9. Condor operations in Europe twice targeted the infamous terrorist "Carlos the Jackal" (Ilich Ramirez Sanchez). (pp. 93-95, 220-221, and 296-297 notes.)

10. The secret story of the JCR, the Revolutionary Coordinating Junta.

Four revolutionary groups from Chile, Argentina, Uruguay and Bolivia, formed an alliance --financed with a $20 million war chest from kidnappings-- to carry out a continent wide guerrilla war to overturn military rule.

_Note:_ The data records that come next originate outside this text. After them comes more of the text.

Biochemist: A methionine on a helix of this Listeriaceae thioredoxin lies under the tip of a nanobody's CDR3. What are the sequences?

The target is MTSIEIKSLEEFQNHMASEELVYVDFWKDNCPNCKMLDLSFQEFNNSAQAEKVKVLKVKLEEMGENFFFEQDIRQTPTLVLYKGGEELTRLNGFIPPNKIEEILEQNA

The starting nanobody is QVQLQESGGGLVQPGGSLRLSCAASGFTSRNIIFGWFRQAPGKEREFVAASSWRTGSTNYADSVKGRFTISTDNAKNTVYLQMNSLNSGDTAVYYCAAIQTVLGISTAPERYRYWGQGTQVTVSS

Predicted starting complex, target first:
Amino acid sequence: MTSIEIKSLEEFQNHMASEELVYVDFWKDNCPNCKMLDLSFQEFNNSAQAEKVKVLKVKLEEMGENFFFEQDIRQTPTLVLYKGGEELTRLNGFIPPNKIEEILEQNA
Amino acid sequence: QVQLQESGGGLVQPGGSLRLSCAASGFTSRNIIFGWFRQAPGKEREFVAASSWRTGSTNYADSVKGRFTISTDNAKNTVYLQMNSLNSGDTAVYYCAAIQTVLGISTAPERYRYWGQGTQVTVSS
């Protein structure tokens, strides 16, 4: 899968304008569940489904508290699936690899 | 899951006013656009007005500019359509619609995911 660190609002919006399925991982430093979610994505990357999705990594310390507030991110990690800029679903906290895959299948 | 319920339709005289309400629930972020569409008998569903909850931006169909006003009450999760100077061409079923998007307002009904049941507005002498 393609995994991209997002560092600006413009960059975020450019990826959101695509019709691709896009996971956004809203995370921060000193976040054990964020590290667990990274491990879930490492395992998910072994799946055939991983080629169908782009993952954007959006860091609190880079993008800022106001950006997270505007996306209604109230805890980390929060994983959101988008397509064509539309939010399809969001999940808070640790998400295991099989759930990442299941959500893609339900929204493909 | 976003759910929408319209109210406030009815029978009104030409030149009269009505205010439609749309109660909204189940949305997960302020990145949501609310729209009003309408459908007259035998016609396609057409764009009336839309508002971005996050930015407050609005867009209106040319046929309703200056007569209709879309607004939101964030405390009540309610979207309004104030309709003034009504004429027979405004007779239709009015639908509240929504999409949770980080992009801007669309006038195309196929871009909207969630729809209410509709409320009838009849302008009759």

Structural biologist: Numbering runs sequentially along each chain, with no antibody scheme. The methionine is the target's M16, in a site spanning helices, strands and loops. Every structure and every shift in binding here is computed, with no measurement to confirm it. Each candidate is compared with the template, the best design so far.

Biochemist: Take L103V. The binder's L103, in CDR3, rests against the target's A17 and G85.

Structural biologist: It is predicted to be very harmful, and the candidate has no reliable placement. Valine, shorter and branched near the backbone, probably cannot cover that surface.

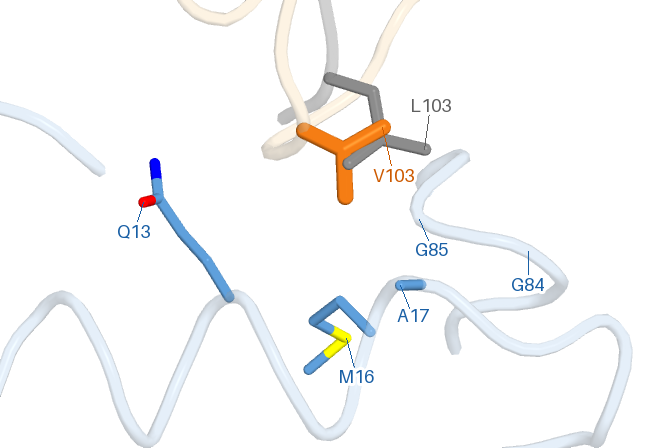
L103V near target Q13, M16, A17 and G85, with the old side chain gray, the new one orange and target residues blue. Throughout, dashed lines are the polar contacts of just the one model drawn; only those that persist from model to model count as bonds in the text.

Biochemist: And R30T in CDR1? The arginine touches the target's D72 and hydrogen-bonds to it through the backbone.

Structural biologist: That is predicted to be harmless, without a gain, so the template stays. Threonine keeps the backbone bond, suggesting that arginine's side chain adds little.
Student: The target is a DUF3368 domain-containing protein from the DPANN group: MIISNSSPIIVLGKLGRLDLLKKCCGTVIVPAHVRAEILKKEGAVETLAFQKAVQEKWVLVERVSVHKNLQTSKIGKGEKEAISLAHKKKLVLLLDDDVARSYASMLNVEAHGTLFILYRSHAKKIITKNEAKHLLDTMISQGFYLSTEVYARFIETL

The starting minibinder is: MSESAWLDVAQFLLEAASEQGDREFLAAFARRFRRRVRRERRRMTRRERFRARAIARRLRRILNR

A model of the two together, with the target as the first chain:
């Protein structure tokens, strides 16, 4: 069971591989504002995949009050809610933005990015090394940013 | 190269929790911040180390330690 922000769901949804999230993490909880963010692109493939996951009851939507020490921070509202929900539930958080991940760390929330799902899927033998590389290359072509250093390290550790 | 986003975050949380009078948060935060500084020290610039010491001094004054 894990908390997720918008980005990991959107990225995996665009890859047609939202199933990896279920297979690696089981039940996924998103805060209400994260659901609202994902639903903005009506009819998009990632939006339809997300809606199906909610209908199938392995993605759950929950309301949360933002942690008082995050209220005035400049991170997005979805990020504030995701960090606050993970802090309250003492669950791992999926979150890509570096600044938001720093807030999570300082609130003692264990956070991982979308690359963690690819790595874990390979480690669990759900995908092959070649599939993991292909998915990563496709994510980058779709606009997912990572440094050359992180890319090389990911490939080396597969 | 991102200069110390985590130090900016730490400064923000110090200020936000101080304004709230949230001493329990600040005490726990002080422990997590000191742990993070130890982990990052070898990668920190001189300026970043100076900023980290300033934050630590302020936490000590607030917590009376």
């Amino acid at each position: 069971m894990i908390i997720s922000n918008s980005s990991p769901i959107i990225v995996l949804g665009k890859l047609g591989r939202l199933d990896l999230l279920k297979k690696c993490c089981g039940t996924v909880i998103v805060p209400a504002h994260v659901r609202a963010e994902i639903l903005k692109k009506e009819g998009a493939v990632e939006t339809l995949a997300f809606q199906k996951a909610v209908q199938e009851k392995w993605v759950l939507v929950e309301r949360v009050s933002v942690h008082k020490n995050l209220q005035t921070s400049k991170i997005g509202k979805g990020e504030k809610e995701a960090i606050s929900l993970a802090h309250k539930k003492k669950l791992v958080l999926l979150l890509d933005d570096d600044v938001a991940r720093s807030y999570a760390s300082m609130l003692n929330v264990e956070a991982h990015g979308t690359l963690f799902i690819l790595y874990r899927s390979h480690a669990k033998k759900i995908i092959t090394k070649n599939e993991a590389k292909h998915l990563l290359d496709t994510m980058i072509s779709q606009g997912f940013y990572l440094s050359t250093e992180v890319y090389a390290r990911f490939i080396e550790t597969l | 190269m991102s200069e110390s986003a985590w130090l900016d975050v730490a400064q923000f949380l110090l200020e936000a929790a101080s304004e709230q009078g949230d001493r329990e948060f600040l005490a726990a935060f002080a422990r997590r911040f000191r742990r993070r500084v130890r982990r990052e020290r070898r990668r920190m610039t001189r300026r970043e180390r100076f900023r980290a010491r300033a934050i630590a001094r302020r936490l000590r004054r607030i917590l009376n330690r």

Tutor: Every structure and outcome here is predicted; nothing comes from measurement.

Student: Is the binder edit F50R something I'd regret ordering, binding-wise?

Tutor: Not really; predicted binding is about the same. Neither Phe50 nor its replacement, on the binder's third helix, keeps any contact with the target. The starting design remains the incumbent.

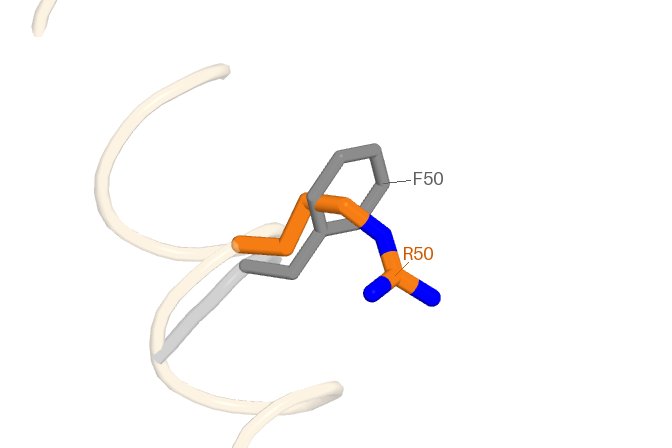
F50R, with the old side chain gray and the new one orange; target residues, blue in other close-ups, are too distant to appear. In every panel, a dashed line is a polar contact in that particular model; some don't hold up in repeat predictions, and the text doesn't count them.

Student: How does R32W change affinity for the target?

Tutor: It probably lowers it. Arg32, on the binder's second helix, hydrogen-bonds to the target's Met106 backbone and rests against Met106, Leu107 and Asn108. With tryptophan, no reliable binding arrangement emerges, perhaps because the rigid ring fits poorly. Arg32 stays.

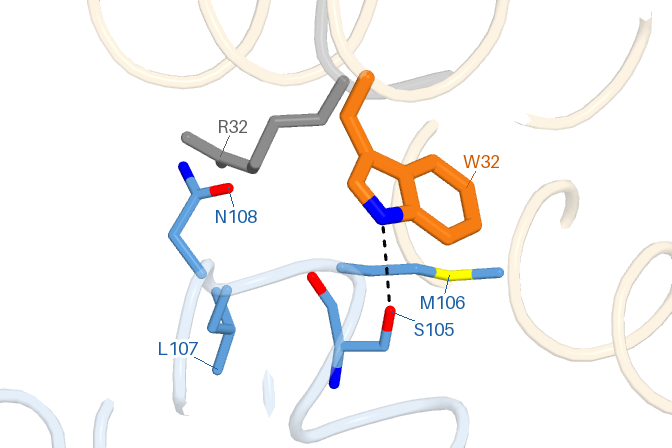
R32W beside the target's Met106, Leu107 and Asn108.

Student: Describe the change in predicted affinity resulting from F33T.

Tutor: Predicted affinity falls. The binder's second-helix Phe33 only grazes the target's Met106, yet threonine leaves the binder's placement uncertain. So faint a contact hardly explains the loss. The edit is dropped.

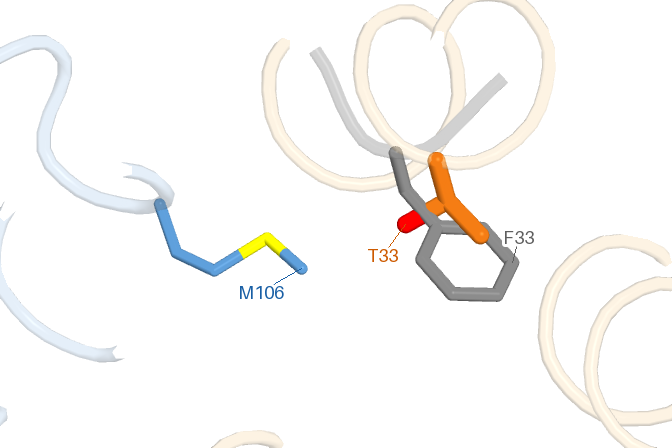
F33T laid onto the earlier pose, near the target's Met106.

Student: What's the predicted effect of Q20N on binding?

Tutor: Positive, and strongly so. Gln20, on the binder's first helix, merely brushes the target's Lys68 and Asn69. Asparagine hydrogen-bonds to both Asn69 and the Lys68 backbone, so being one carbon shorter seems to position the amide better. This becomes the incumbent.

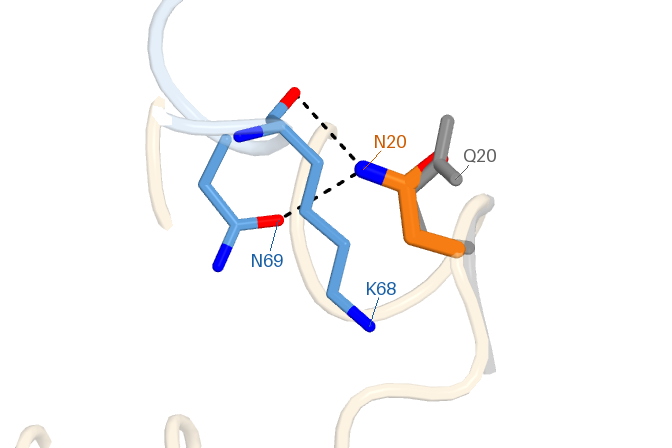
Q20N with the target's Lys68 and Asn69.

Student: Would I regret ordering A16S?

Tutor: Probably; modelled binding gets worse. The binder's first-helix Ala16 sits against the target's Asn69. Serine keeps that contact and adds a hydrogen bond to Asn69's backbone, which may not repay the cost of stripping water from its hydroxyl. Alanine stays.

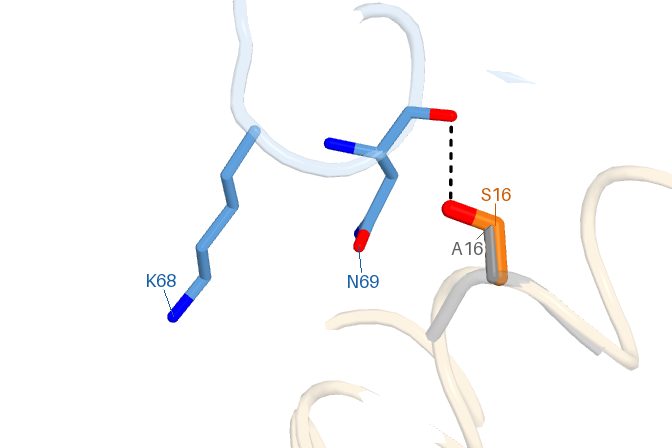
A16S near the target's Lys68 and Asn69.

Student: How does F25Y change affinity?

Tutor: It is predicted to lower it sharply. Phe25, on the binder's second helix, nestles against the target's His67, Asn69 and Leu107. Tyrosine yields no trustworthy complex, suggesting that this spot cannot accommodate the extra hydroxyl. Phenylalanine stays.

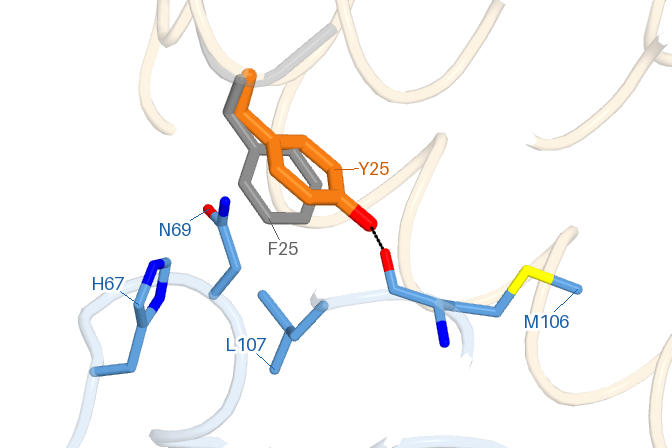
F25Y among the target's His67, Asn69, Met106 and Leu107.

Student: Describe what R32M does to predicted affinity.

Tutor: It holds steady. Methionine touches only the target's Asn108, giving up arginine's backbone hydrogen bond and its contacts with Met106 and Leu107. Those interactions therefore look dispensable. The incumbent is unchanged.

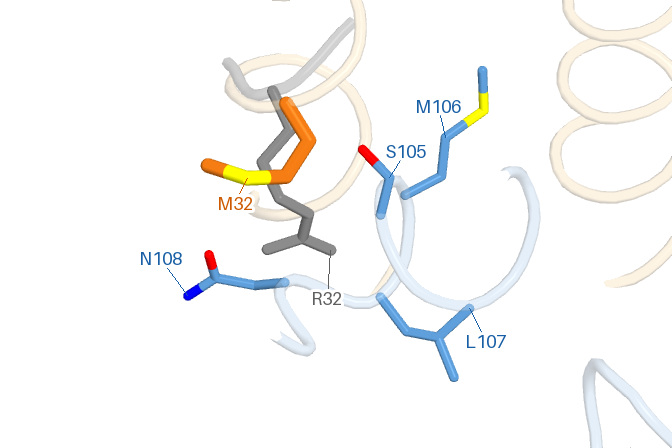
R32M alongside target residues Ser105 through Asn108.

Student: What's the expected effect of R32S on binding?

The JCR alliance was a failed counteroffensive against the military governments, but it provided a pretext for the military's own international alliance, Condor.

And more exclusive stories...

--The Argentine hotel owner who was helping both the leftist guerrilla groups and the rightist military launder millions of dollars obtained from extortion and kidnappings.

-- The still secret confession of the American assassin, Michael Townley, of his mission to kill General Carlos Prats, General Pinochet's most important military rival.

-- And the stories of "The Pursuers," the Quixotic crusaders and investigators who have never ceased trying to break down the wall of impunity protecting the Condor leaders. Men like Juan Garcés, the Spanish lawyer whose legal strategy put General Pinochet under arrest in London; reporters like Mónica González, whose dogged persistance uncovered secret Condor documents in inaccessible Argentine court archives; and the judges who are revolutionizing international human rights laws by opening cases against the Condor criminals in Paris, Rome, Buenos Aires and Santiago.